Rep. Ralph Hall (R-TX), the science-denying chairman of the House science committee, says a federal clean energy standard would be an “expensive new electricity tax on the American people,” based on a study he requested. An analysis by the Energy Information Administration (EIA) of a clean energy standard he designed finds that “household electricity bills could jump an average of $115 per year by 2025.” President Obama has called for a clean energy standard of 80 percent clean electricity production by 2035, allowing for production from renewable sources, nuclear, natural gas, and coal with carbon capture and sequestration. This goal would mean that America’s aging, dirty coal plants would be mostly phased out over the next 25 years.
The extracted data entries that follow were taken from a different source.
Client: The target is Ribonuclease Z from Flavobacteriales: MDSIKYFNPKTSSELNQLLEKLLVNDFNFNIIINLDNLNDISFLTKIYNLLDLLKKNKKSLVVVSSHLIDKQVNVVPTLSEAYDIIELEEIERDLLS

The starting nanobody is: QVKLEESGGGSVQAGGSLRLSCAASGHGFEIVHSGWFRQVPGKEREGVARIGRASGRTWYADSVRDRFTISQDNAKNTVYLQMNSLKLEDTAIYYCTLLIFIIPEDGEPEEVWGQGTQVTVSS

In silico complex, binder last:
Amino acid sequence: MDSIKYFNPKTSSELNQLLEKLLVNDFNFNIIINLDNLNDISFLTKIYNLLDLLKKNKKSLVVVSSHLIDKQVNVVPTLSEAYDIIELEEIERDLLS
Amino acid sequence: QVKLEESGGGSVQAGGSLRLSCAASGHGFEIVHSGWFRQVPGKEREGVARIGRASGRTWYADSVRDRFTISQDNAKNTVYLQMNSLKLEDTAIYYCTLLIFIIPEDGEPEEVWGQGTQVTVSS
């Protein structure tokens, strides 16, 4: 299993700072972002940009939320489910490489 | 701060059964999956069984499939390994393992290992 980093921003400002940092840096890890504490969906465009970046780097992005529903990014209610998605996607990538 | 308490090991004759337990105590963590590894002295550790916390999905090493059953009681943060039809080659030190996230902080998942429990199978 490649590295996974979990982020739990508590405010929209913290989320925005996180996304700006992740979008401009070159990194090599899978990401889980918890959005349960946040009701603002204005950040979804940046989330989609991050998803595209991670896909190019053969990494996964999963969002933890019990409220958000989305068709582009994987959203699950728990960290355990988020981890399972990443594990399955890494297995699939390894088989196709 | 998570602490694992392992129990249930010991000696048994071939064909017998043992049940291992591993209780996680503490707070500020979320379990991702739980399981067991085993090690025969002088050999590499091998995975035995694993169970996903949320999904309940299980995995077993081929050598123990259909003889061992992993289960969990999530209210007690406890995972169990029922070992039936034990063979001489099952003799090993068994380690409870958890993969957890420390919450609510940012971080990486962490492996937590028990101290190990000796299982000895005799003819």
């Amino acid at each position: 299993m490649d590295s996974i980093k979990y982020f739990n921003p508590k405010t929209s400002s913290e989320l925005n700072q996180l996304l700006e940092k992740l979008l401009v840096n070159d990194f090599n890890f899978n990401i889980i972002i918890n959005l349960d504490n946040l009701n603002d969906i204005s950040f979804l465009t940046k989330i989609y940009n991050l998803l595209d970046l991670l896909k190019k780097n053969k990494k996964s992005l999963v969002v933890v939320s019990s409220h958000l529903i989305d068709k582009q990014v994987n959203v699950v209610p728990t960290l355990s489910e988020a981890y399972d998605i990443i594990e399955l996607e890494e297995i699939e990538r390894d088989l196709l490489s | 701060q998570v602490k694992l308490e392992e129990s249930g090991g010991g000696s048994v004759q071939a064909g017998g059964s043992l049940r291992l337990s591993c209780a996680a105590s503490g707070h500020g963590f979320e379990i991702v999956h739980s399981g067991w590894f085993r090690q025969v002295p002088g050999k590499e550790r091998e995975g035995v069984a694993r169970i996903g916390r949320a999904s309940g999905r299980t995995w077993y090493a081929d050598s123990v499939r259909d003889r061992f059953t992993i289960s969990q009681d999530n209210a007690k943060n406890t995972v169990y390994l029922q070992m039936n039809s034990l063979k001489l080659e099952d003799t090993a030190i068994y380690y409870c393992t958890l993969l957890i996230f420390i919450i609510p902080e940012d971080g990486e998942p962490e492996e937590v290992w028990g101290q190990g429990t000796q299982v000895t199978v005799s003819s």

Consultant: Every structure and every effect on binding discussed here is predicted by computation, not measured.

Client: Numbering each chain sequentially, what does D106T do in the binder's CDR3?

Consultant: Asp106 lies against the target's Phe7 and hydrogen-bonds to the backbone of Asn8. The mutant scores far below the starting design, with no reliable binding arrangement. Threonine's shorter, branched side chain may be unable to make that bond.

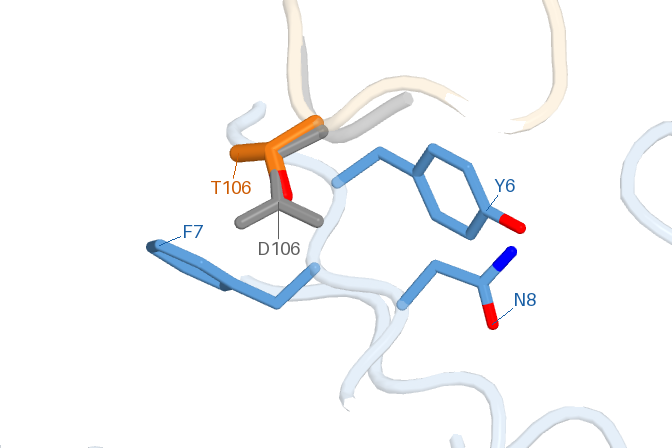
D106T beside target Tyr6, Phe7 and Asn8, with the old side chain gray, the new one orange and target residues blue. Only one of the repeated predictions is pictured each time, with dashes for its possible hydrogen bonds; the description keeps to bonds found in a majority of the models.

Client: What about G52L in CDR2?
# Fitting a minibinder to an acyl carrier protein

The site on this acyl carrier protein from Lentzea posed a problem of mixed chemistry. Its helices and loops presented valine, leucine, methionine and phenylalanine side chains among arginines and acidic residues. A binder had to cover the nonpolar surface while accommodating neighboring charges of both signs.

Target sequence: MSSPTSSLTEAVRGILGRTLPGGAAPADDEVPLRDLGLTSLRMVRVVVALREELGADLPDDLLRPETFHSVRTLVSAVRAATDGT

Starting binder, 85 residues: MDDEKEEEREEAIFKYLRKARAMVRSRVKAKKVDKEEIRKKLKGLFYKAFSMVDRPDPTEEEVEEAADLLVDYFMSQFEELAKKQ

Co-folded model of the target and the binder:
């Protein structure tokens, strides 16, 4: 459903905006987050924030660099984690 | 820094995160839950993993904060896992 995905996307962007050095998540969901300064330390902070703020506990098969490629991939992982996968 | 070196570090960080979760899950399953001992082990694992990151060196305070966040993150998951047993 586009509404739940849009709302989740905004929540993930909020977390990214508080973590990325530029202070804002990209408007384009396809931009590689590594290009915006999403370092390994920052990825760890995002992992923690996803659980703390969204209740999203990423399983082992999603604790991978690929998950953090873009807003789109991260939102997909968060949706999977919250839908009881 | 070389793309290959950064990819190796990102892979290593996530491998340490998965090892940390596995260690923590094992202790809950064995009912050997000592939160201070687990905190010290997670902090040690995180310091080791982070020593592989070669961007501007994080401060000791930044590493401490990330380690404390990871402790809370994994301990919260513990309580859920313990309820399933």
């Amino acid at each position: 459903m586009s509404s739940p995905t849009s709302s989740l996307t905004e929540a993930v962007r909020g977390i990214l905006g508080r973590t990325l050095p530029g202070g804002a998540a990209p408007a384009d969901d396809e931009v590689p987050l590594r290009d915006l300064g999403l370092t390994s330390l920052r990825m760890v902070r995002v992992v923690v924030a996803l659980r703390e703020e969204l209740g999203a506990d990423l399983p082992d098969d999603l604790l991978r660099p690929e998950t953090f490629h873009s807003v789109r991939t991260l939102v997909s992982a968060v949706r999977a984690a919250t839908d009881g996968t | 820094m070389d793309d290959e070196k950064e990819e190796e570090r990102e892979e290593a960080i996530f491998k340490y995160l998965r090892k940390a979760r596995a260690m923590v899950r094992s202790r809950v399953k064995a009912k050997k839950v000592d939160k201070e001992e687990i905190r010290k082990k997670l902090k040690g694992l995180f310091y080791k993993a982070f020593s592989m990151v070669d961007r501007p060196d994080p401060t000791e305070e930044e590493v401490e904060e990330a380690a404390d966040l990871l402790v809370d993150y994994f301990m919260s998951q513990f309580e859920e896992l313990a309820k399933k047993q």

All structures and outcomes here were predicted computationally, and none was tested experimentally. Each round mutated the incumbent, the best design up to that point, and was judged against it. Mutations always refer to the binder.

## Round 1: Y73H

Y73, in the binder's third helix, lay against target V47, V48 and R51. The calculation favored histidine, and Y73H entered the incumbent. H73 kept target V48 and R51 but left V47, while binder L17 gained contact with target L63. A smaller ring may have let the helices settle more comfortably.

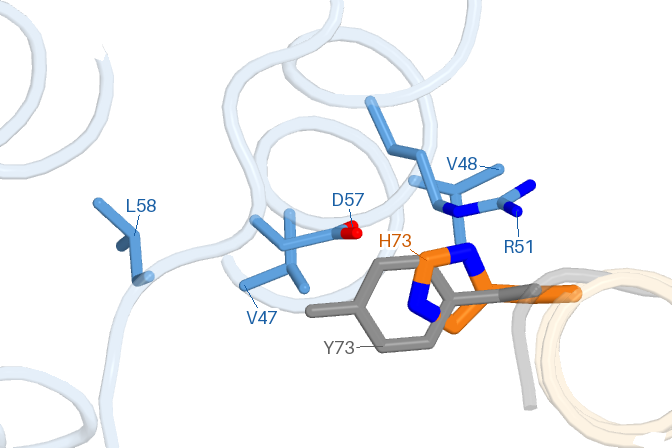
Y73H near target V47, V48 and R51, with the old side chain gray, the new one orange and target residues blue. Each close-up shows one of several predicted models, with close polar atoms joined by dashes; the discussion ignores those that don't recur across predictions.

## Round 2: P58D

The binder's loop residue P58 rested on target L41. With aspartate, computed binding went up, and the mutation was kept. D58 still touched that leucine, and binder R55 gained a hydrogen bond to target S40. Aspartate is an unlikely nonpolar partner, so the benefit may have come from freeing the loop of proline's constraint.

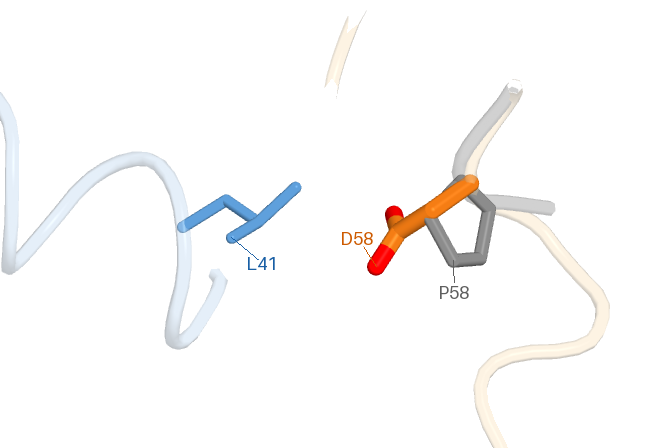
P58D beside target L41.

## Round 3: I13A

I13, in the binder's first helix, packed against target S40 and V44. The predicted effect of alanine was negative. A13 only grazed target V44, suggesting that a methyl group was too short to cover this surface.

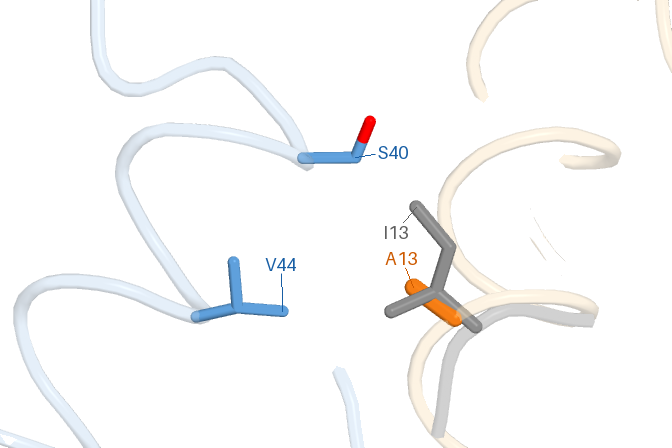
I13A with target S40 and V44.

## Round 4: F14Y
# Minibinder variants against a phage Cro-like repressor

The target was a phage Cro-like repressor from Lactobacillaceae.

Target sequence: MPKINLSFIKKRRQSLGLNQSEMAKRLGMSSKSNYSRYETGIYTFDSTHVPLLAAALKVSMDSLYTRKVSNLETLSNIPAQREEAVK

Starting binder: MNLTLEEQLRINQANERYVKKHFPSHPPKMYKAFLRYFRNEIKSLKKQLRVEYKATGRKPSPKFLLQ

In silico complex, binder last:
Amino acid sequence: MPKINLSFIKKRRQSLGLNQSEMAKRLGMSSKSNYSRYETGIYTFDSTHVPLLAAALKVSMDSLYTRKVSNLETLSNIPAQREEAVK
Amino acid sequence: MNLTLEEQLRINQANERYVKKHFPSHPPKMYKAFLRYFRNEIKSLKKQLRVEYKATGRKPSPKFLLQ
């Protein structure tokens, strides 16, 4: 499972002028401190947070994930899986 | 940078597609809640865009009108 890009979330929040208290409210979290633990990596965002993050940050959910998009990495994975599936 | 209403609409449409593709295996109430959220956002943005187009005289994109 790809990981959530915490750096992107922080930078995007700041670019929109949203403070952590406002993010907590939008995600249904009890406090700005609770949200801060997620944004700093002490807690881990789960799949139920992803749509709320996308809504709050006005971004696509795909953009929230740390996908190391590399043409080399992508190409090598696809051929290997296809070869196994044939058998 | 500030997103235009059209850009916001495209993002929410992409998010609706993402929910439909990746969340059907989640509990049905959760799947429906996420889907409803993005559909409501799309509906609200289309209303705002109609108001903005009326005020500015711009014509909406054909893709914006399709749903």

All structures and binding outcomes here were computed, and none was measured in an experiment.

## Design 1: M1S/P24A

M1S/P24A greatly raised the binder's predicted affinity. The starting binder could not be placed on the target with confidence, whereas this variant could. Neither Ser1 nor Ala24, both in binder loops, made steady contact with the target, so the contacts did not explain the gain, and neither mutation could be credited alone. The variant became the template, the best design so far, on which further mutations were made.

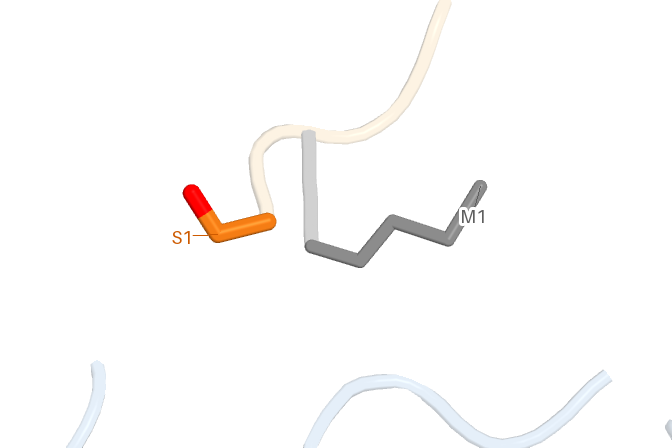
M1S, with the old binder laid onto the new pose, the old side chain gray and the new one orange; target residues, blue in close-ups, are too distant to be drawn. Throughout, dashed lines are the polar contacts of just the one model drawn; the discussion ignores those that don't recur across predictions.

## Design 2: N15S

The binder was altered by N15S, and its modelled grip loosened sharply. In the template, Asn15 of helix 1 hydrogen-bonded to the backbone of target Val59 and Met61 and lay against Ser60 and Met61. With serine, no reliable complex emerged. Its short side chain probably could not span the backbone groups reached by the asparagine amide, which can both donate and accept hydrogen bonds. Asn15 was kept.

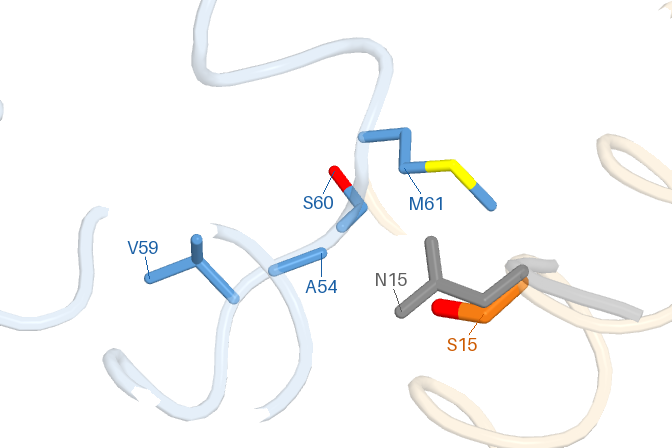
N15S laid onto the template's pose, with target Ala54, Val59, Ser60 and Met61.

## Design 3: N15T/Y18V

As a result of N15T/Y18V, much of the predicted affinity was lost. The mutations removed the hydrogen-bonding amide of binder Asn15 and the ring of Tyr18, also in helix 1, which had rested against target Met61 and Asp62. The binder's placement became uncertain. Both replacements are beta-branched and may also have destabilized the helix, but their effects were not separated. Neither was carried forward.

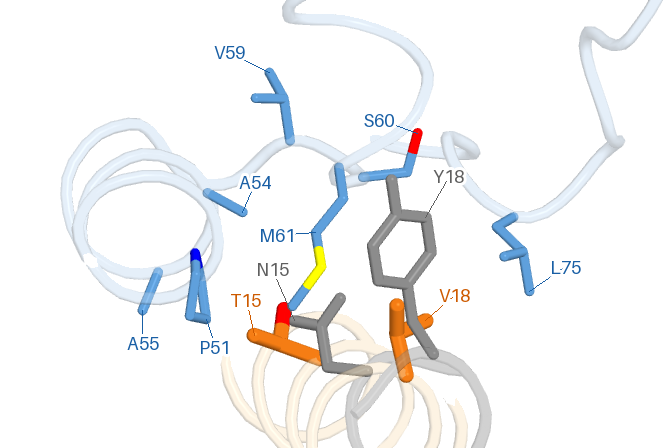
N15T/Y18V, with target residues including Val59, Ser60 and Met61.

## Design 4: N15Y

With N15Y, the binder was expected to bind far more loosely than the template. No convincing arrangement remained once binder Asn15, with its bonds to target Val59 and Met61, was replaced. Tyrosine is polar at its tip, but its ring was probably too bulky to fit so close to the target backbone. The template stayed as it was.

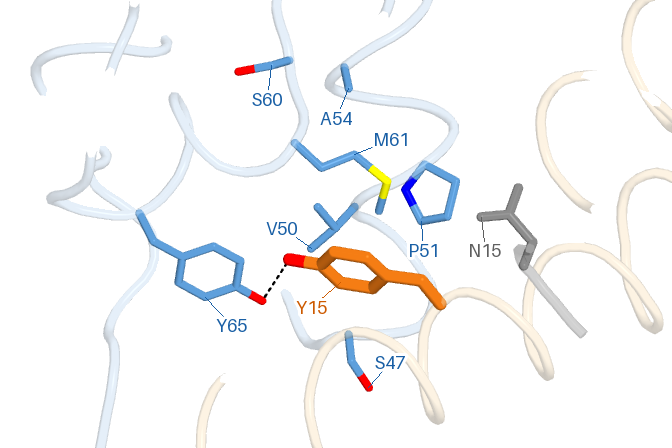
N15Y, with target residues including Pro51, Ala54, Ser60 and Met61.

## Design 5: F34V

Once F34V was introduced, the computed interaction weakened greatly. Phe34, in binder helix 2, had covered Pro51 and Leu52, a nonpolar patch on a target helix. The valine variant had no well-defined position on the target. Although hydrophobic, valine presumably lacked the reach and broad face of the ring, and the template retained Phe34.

Defending the coal industry that funds him, Hall attacked the president’s plan based on the EIA report:

This report—prepared by independent government experts—makes clear that the CES amounts to an expensive new electricity tax on the American people. With an anemic economy and unemployment stuck above nine percent, it is very troubling that the President continues to pursue an energy policy that would add billions to Americans’ energy bills.

Hall fails to mention that the EIA analysis says the “impacts on electricity prices prior to 2015 are negligible.” In other words, this standard poses no threat to the “anemic economy” of today. In fact, the EIA projects that employment will increase over the reference case by 2030.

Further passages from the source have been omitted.